* Records:
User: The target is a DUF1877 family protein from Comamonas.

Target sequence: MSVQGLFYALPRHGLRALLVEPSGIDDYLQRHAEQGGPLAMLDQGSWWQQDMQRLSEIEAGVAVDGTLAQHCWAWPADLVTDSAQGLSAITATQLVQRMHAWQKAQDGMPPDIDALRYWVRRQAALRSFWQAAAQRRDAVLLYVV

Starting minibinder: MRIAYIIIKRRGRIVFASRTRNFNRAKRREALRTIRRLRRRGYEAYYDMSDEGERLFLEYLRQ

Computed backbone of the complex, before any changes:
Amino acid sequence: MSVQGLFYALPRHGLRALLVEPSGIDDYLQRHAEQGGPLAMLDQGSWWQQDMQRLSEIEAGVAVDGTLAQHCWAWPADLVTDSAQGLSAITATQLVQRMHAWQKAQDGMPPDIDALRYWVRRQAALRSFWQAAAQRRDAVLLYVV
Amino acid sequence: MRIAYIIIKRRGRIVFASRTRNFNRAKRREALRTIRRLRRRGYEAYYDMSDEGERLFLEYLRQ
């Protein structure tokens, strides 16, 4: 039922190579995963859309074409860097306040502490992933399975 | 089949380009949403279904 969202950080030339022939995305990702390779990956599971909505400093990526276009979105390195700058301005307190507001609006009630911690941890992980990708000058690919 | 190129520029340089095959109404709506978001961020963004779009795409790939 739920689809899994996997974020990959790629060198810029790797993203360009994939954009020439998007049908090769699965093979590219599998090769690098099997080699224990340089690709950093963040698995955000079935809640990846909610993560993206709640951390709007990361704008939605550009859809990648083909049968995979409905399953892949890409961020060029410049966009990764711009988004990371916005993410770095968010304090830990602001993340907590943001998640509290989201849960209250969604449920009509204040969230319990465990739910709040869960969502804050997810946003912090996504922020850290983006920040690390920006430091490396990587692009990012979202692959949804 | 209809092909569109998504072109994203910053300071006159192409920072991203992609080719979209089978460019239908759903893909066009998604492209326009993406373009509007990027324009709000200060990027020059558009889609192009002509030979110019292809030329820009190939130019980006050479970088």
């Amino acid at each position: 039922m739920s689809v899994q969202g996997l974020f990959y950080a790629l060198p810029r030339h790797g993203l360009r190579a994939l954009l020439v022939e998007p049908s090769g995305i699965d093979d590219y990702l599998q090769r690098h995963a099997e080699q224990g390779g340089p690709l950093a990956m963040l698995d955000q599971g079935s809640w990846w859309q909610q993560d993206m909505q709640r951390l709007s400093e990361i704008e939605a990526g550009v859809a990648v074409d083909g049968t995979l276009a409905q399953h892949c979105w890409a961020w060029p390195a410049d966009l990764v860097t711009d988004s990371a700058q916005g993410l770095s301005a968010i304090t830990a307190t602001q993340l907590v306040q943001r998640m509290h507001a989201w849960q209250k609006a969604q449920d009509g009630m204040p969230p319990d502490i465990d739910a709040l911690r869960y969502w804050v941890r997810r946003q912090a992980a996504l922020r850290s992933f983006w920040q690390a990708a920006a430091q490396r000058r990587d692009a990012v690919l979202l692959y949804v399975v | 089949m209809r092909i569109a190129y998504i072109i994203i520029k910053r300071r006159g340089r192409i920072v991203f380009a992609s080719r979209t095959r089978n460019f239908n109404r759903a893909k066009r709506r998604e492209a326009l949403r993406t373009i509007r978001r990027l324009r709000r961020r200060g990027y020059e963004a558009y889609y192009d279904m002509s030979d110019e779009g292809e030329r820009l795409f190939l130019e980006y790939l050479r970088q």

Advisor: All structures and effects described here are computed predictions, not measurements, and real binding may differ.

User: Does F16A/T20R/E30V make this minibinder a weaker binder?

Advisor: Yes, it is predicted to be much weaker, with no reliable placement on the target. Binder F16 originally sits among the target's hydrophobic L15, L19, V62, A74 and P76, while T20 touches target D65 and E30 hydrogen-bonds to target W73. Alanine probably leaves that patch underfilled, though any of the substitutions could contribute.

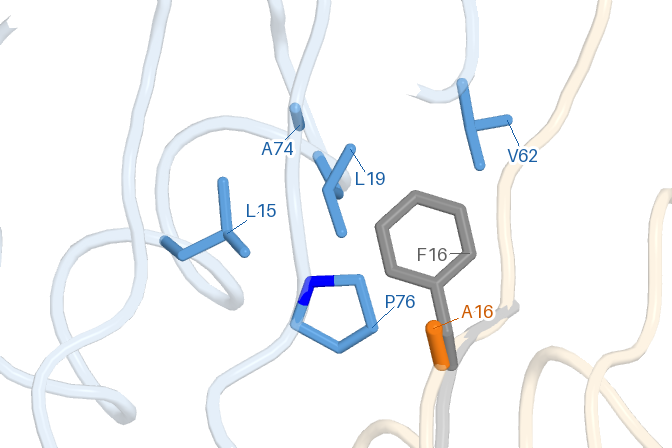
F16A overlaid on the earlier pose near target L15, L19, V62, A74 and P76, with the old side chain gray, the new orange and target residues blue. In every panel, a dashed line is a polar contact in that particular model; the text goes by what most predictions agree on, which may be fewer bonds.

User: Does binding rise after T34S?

* Task to carry out: Print out the material word for word, omitting the pictures.

* Written response:
User: The target is a DUF1877 family protein from Comamonas.

Target sequence: MSVQGLFYALPRHGLRALLVEPSGIDDYLQRHAEQGGPLAMLDQGSWWQQDMQRLSEIEAGVAVDGTLAQHCWAWPADLVTDSAQGLSAITATQLVQRMHAWQKAQDGMPPDIDALRYWVRRQAALRSFWQAAAQRRDAVLLYVV

Starting minibinder: MRIAYIIIKRRGRIVFASRTRNFNRAKRREALRTIRRLRRRGYEAYYDMSDEGERLFLEYLRQ

Computed backbone of the complex, before any changes:
Amino acid sequence: MSVQGLFYALPRHGLRALLVEPSGIDDYLQRHAEQGGPLAMLDQGSWWQQDMQRLSEIEAGVAVDGTLAQHCWAWPADLVTDSAQGLSAITATQLVQRMHAWQKAQDGMPPDIDALRYWVRRQAALRSFWQAAAQRRDAVLLYVV
Amino acid sequence: MRIAYIIIKRRGRIVFASRTRNFNRAKRREALRTIRRLRRRGYEAYYDMSDEGERLFLEYLRQ
């Protein structure tokens, strides 16, 4: 039922190579995963859309074409860097306040502490992933399975 | 089949380009949403279904 969202950080030339022939995305990702390779990956599971909505400093990526276009979105390195700058301005307190507001609006009630911690941890992980990708000058690919 | 190129520029340089095959109404709506978001961020963004779009795409790939 739920689809899994996997974020990959790629060198810029790797993203360009994939954009020439998007049908090769699965093979590219599998090769690098099997080699224990340089690709950093963040698995955000079935809640990846909610993560993206709640951390709007990361704008939605550009859809990648083909049968995979409905399953892949890409961020060029410049966009990764711009988004990371916005993410770095968010304090830990602001993340907590943001998640509290989201849960209250969604449920009509204040969230319990465990739910709040869960969502804050997810946003912090996504922020850290983006920040690390920006430091490396990587692009990012979202692959949804 | 209809092909569109998504072109994203910053300071006159192409920072991203992609080719979209089978460019239908759903893909066009998604492209326009993406373009509007990027324009709000200060990027020059558009889609192009002509030979110019292809030329820009190939130019980006050479970088």
């Amino acid at each position: 039922m739920s689809v899994q969202g996997l974020f990959y950080a790629l060198p810029r030339h790797g993203l360009r190579a994939l954009l020439v022939e998007p049908s090769g995305i699965d093979d590219y990702l599998q090769r690098h995963a099997e080699q224990g390779g340089p690709l950093a990956m963040l698995d955000q599971g079935s809640w990846w859309q909610q993560d993206m909505q709640r951390l709007s400093e990361i704008e939605a990526g550009v859809a990648v074409d083909g049968t995979l276009a409905q399953h892949c979105w890409a961020w060029p390195a410049d966009l990764v860097t711009d988004s990371a700058q916005g993410l770095s301005a968010i304090t830990a307190t602001q993340l907590v306040q943001r998640m509290h507001a989201w849960q209250k609006a969604q449920d009509g009630m204040p969230p319990d502490i465990d739910a709040l911690r869960y969502w804050v941890r997810r946003q912090a992980a996504l922020r850290s992933f983006w920040q690390a990708a920006a430091q490396r000058r990587d692009a990012v690919l979202l692959y949804v399975v | 089949m209809r092909i569109a190129y998504i072109i994203i520029k910053r300071r006159g340089r192409i920072v991203f380009a992609s080719r979209t095959r089978n460019f239908n109404r759903a893909k066009r709506r998604e492209a326009l949403r993406t373009i509007r978001r990027l324009r709000r961020r200060g990027y020059e963004a558009y889609y192009d279904m002509s030979d110019e779009g292809e030329r820009l795409f190939l130019e980006y790939l050479r970088q």

Advisor: All structures and effects described here are computed predictions, not measurements, and real binding may differ.

User: Does F16A/T20R/E30V make this minibinder a weaker binder?

Advisor: Yes, it is predicted to be much weaker, with no reliable placement on the target. Binder F16 originally sits among the target's hydrophobic L15, L19, V62, A74 and P76, while T20 touches target D65 and E30 hydrogen-bonds to target W73. Alanine probably leaves that patch underfilled, though any of the substitutions could contribute.

F16A overlaid on the earlier pose near target L15, L19, V62, A74 and P76, with the old side chain gray, the new orange and target residues blue. In every panel, a dashed line is a polar contact in that particular model; the text goes by what most predictions agree on, which may be fewer bonds.

User: Does binding rise after T34S?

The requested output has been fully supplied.